The Universal Religion 7

At the banquet which followed, I sat next to a Cao-Daist colonel, who informed me, with a secret, knowing smile, that he was head of the secret police of this Universal Religion of the Age of Improved Transport. The meal was vegetarian and although the French visitors had been told that they could order eggs if they wished, no one dared to do so. There were seven courses, six of which were based on soya, which I first mistook for some kind of overstewed and tasteless meat, that had, somehow or other, been served by mistake. The Colonel and I got on very well together and helped each other liberally to soya. Although intoxicants are equally forbidden to the Cao-Daist faithful, I noticed many of the dignitaries present stretching the point, and the Colonel, himself, had several help¬ings of red wine, after which he genially discussed the technique of his profession.

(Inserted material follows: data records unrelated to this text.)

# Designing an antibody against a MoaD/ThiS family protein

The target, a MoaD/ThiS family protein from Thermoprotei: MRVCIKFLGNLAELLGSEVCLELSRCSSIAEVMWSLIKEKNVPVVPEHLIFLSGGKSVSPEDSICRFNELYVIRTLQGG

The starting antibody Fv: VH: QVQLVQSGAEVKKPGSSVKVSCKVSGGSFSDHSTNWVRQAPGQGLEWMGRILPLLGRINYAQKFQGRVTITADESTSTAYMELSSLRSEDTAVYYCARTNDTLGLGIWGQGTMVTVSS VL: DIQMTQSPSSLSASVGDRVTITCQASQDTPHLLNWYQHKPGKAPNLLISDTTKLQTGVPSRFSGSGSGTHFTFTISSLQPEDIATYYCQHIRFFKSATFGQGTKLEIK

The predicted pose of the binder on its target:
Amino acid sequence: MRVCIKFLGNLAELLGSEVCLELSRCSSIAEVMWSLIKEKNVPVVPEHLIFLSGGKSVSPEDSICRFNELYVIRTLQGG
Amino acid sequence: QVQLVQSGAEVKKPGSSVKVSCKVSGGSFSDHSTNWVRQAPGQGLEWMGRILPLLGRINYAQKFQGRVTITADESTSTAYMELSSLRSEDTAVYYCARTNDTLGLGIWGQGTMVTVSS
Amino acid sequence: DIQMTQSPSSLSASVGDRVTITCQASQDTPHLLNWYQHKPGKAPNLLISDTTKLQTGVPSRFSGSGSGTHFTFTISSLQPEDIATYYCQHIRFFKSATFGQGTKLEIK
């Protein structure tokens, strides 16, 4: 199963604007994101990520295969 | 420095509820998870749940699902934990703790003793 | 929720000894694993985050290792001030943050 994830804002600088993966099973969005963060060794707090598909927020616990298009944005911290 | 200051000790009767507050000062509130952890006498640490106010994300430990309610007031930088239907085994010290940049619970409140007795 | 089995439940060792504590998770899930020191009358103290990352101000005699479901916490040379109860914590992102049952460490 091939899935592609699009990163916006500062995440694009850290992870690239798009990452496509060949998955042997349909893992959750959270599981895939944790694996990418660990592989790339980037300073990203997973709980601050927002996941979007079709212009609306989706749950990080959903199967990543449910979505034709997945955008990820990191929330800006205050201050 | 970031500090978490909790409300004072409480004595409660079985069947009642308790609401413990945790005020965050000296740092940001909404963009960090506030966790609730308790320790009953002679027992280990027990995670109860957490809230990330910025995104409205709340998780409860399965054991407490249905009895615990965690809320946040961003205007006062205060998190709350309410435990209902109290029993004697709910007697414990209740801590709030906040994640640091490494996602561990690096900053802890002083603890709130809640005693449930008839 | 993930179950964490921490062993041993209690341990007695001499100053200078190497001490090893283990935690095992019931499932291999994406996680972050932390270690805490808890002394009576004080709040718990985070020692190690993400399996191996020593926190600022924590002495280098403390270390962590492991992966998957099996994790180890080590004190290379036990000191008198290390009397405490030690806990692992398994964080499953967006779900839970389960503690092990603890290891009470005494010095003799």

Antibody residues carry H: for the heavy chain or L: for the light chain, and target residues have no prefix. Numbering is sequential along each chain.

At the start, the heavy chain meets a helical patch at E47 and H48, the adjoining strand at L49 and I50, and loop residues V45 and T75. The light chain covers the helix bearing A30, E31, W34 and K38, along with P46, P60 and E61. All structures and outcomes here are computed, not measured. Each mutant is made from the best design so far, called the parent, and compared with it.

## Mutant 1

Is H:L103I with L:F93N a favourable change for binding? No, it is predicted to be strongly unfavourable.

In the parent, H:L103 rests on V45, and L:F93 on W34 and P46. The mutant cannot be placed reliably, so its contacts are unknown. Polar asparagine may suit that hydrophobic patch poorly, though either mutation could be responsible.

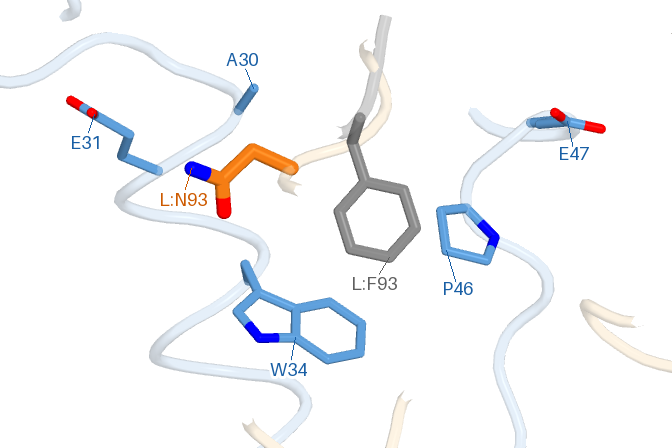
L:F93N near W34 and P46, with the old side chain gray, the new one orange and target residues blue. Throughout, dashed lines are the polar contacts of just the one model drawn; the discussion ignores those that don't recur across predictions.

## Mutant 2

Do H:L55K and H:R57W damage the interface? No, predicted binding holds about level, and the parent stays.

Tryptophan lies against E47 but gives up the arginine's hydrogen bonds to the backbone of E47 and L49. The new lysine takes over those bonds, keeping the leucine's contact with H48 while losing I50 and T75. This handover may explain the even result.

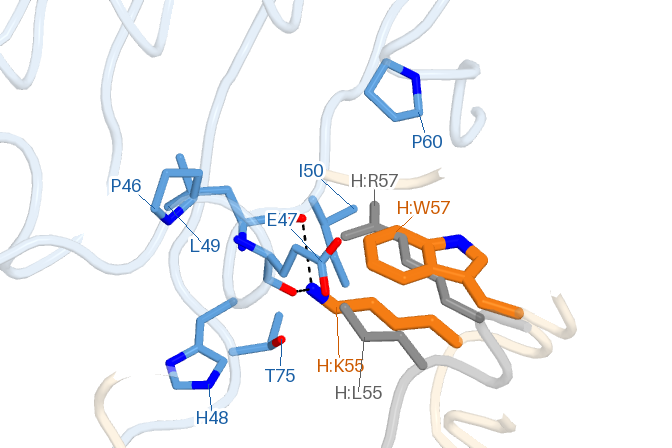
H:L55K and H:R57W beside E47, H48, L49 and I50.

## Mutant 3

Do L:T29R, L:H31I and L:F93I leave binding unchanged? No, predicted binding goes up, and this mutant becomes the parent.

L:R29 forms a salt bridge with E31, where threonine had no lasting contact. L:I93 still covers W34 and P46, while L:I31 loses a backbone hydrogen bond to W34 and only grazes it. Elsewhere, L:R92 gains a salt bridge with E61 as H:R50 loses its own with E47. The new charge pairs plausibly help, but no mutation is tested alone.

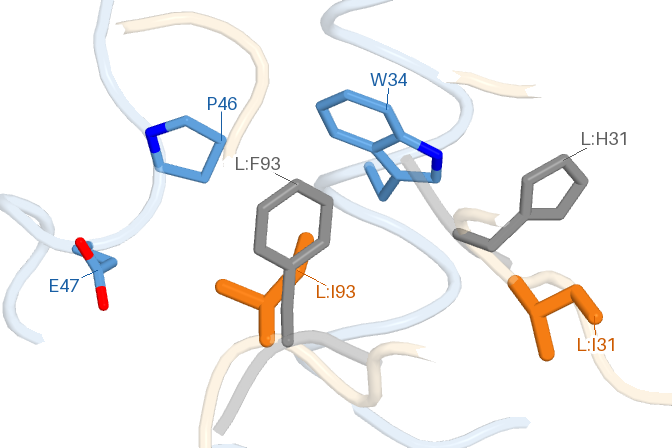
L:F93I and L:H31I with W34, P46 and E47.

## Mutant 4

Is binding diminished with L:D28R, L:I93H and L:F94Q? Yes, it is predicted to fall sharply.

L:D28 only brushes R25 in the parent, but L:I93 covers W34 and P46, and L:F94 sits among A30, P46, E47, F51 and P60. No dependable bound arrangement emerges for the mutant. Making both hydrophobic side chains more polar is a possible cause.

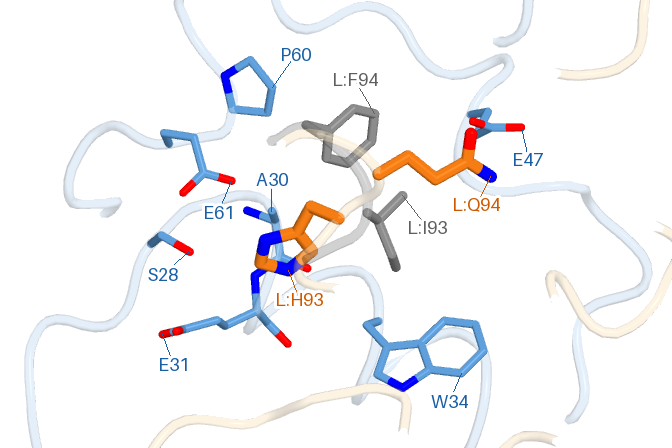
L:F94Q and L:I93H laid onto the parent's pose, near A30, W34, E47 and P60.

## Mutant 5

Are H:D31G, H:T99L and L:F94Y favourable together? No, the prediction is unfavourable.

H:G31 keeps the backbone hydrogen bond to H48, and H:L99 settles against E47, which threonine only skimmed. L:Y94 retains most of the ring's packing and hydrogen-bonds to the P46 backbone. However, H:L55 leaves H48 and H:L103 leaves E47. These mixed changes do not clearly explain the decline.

On my left was a young man who asked me if I was familiar with the works of Victor Hugo. I nodded, without emphasis, barely remembering the first lines of a poem beginning: Mon pere, ce heros au sourire si doux-
‘I am a reincarnation of a member of the poet’s family,’ the young man said. I congratulated him and asked if he also wrote. The modest reply was that he would have considered it an impertinence to do so after the tremendous reputation of his kinsman, who, after all, was generally admitted to be the greatest poet who ever lived. Did I, by the way, realise that the master’s sublimest works had been written after his death, or, as he put it, since disincarnation? My informant then went on to explain that he was the official editor of Victor Hugo’s posthumous work, a task simplified by the fact that only certain of the highest ranking members of the hierarchy were permitted mediumistic contact with such saints as Li-Tai-Pe, Joan of Arc and the poet. All Victor Hugo’s communications were given in verse and this, plus his life’s work, would ultimately form a corpus to be memorised by candidates for high office. Much intrigued by this adaptation of the old Chinese system of literary examinations for the mandarinate, I asked for a sample of the poet’s most recent production and was given the account of the Creation as described in a seance to the Ho-Phap, or Pope. I reproduce a few lines.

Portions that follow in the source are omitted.